» **Work task**
Set down exactly the lines below between the line holding "Tuning an antibody" and the line holding "In silico complex, binder", inclusive; no other line belongs in the answer.
####################
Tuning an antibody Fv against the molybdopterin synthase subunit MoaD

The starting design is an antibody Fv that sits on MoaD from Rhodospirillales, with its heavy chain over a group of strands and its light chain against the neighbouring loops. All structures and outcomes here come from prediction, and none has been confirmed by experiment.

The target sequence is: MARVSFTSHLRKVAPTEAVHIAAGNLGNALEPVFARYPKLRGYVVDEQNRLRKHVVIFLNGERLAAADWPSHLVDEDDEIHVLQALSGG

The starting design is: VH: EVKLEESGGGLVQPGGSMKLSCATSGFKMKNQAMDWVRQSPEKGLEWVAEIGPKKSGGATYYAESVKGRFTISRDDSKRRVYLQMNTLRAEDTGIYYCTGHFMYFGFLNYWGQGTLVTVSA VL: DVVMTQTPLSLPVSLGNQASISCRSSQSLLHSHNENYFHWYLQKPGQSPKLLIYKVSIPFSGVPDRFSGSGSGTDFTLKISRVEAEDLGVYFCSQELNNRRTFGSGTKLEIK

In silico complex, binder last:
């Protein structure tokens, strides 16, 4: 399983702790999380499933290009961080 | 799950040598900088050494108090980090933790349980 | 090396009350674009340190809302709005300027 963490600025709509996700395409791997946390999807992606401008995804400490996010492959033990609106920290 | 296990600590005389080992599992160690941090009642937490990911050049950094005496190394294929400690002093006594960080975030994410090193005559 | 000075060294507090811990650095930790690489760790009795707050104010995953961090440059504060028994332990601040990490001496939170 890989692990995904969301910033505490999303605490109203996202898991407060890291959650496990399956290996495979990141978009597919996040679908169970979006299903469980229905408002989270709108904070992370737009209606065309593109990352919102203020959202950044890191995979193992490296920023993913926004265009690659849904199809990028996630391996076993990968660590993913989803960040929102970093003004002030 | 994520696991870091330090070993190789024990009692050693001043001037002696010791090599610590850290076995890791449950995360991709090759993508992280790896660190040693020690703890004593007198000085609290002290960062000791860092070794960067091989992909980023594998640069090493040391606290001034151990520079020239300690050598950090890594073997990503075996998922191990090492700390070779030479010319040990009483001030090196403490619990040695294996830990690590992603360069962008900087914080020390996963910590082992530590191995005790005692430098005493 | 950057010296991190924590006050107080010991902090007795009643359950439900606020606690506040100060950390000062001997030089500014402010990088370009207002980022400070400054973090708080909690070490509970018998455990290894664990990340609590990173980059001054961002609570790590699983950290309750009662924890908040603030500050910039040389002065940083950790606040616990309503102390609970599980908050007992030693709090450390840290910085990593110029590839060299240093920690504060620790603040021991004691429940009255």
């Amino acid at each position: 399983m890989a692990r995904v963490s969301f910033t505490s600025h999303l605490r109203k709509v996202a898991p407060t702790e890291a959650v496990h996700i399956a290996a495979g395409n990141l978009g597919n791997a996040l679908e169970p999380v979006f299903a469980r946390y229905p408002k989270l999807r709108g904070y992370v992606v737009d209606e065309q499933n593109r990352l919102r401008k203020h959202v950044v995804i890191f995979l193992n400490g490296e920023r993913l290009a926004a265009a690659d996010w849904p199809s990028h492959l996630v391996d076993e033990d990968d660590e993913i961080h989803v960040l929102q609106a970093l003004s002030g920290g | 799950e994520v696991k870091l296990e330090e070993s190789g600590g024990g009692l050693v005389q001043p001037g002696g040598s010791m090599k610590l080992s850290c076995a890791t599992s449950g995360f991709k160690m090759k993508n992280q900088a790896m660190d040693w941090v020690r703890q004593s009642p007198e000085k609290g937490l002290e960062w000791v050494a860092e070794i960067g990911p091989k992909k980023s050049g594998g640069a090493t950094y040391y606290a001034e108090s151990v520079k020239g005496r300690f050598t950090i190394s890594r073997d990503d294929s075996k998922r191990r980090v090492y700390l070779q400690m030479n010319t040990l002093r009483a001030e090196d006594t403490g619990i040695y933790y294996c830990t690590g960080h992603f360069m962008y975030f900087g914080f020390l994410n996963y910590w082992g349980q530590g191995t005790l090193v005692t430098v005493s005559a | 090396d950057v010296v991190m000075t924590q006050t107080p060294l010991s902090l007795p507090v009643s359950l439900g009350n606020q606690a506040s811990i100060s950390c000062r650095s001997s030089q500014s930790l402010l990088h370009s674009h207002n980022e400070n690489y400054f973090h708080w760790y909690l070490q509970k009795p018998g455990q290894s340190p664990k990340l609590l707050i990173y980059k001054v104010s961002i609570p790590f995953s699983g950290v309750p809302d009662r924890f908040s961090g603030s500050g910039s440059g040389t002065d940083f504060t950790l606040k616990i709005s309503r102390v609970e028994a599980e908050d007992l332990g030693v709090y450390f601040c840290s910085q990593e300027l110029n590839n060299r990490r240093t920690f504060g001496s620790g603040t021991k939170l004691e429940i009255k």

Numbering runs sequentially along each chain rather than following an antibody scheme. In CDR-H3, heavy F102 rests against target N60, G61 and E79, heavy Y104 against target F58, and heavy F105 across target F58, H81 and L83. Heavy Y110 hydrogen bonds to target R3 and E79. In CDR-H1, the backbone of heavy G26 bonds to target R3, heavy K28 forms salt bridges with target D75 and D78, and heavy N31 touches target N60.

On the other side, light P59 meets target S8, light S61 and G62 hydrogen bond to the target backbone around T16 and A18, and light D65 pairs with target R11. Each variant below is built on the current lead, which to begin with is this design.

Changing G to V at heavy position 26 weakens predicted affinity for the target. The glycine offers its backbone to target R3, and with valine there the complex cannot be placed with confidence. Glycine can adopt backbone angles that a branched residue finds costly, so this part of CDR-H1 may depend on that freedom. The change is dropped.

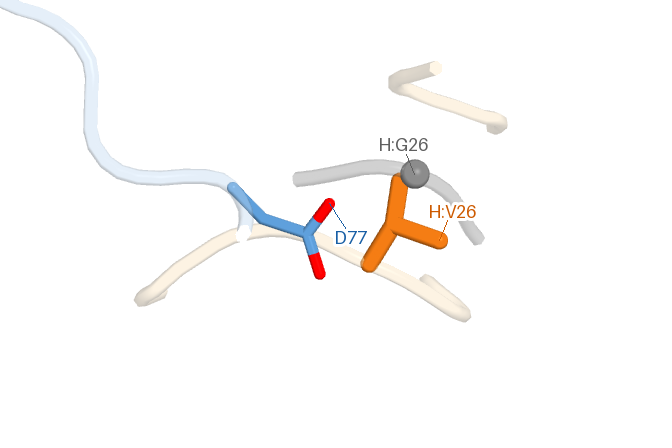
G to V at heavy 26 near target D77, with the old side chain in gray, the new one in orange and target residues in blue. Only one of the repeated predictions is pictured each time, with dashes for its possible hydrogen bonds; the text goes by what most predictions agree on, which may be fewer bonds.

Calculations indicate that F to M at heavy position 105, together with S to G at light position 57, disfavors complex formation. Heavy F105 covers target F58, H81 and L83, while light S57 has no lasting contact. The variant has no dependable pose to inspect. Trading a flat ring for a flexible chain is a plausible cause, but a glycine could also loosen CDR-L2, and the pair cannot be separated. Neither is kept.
####################
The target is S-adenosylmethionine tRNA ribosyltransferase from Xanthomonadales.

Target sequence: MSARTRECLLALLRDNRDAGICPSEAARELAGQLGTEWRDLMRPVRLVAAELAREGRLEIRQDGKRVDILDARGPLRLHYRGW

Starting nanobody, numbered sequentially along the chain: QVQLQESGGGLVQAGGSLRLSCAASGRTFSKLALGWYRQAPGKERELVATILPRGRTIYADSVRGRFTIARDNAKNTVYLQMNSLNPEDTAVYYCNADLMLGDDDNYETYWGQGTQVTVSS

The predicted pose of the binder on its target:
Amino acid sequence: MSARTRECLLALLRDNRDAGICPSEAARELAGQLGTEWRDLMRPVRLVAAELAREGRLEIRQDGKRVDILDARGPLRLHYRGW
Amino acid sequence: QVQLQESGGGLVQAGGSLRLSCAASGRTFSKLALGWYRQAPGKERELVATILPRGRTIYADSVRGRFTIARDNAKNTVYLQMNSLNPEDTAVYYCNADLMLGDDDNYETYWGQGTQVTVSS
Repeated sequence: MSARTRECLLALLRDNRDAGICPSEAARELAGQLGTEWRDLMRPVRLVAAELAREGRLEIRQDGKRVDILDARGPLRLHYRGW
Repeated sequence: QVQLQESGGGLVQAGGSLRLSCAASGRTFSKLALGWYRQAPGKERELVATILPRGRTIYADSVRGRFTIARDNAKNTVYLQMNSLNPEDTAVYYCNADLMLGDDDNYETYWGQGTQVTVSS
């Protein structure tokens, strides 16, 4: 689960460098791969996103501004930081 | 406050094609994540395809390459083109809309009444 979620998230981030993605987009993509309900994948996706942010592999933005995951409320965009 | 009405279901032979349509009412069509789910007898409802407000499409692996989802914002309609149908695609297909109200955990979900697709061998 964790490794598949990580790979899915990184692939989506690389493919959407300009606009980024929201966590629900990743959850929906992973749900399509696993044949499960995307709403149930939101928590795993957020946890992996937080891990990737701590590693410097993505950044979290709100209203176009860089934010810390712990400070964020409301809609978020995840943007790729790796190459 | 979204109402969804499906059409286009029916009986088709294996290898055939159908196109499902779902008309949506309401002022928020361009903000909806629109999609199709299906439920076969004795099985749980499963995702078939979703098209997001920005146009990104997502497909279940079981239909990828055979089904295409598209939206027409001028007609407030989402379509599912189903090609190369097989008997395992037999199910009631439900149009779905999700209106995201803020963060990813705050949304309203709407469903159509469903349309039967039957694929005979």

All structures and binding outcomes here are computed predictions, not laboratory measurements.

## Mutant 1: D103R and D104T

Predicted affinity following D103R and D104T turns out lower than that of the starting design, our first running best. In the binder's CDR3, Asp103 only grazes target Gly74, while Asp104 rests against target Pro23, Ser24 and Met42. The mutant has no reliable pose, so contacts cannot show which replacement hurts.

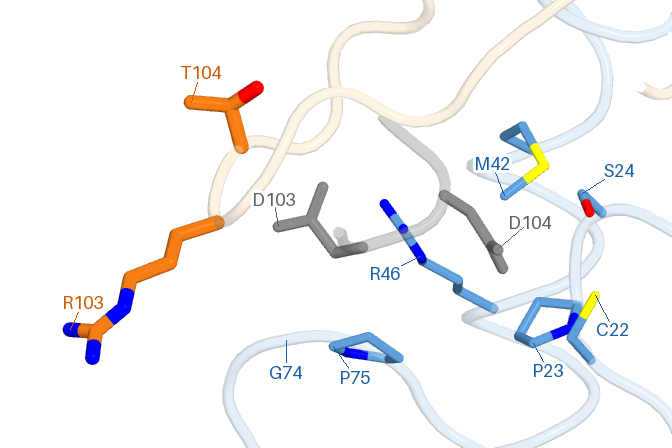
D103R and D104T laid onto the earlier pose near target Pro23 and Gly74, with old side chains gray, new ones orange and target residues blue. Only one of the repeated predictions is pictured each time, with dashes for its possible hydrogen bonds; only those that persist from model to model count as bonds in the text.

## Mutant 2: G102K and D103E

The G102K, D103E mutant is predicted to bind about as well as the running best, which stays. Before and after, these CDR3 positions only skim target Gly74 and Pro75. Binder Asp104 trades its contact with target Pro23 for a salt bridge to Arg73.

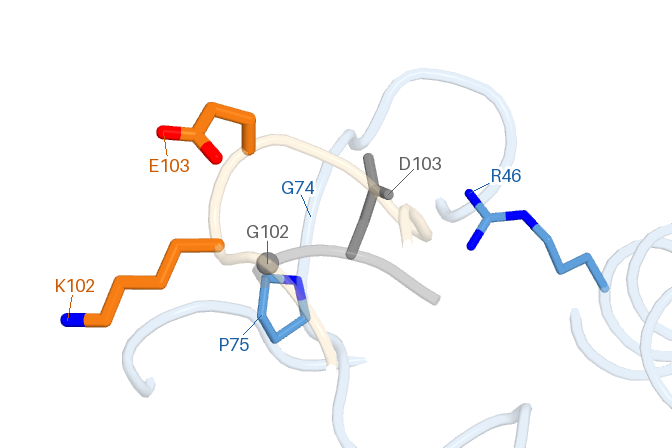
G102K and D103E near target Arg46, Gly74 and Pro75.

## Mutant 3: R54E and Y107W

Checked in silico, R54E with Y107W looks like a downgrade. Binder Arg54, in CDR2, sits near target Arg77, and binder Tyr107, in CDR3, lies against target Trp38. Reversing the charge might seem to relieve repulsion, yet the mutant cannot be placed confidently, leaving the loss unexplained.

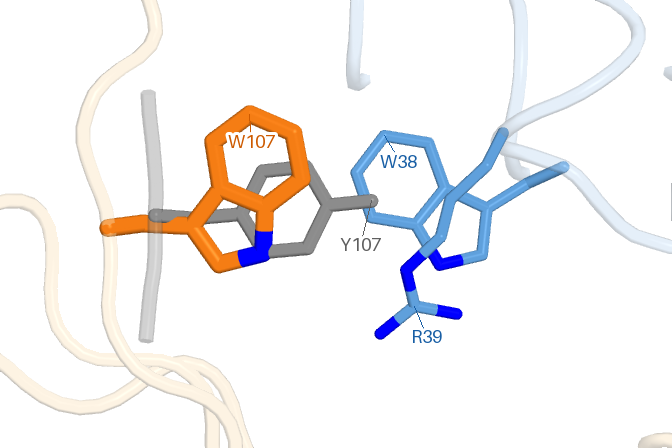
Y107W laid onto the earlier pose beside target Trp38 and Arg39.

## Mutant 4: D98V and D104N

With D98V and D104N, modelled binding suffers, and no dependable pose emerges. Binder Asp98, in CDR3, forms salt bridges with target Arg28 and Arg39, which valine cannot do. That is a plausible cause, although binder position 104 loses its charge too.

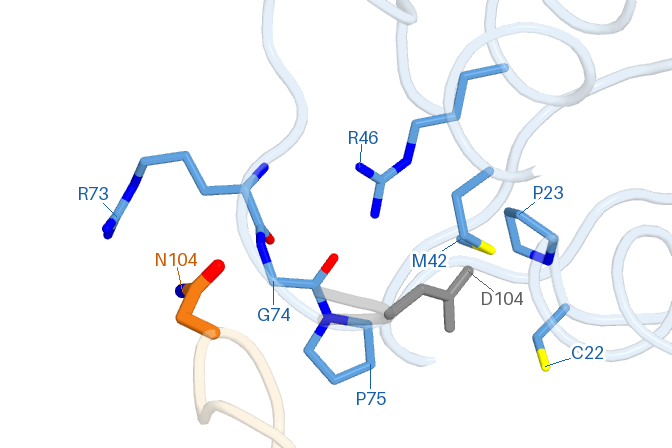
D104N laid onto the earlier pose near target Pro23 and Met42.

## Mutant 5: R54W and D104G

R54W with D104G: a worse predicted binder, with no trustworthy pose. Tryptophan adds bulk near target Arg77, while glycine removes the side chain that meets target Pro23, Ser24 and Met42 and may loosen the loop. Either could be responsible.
####################
» **Reply to the task**
Tuning an antibody Fv against the molybdopterin synthase subunit MoaD

The starting design is an antibody Fv that sits on MoaD from Rhodospirillales, with its heavy chain over a group of strands and its light chain against the neighbouring loops. All structures and outcomes here come from prediction, and none has been confirmed by experiment.

The target sequence is: MARVSFTSHLRKVAPTEAVHIAAGNLGNALEPVFARYPKLRGYVVDEQNRLRKHVVIFLNGERLAAADWPSHLVDEDDEIHVLQALSGG

The starting design is: VH: EVKLEESGGGLVQPGGSMKLSCATSGFKMKNQAMDWVRQSPEKGLEWVAEIGPKKSGGATYYAESVKGRFTISRDDSKRRVYLQMNTLRAEDTGIYYCTGHFMYFGFLNYWGQGTLVTVSA VL: DVVMTQTPLSLPVSLGNQASISCRSSQSLLHSHNENYFHWYLQKPGQSPKLLIYKVSIPFSGVPDRFSGSGSGTDFTLKISRVEAEDLGVYFCSQELNNRRTFGSGTKLEIK

In silico complex, binder last:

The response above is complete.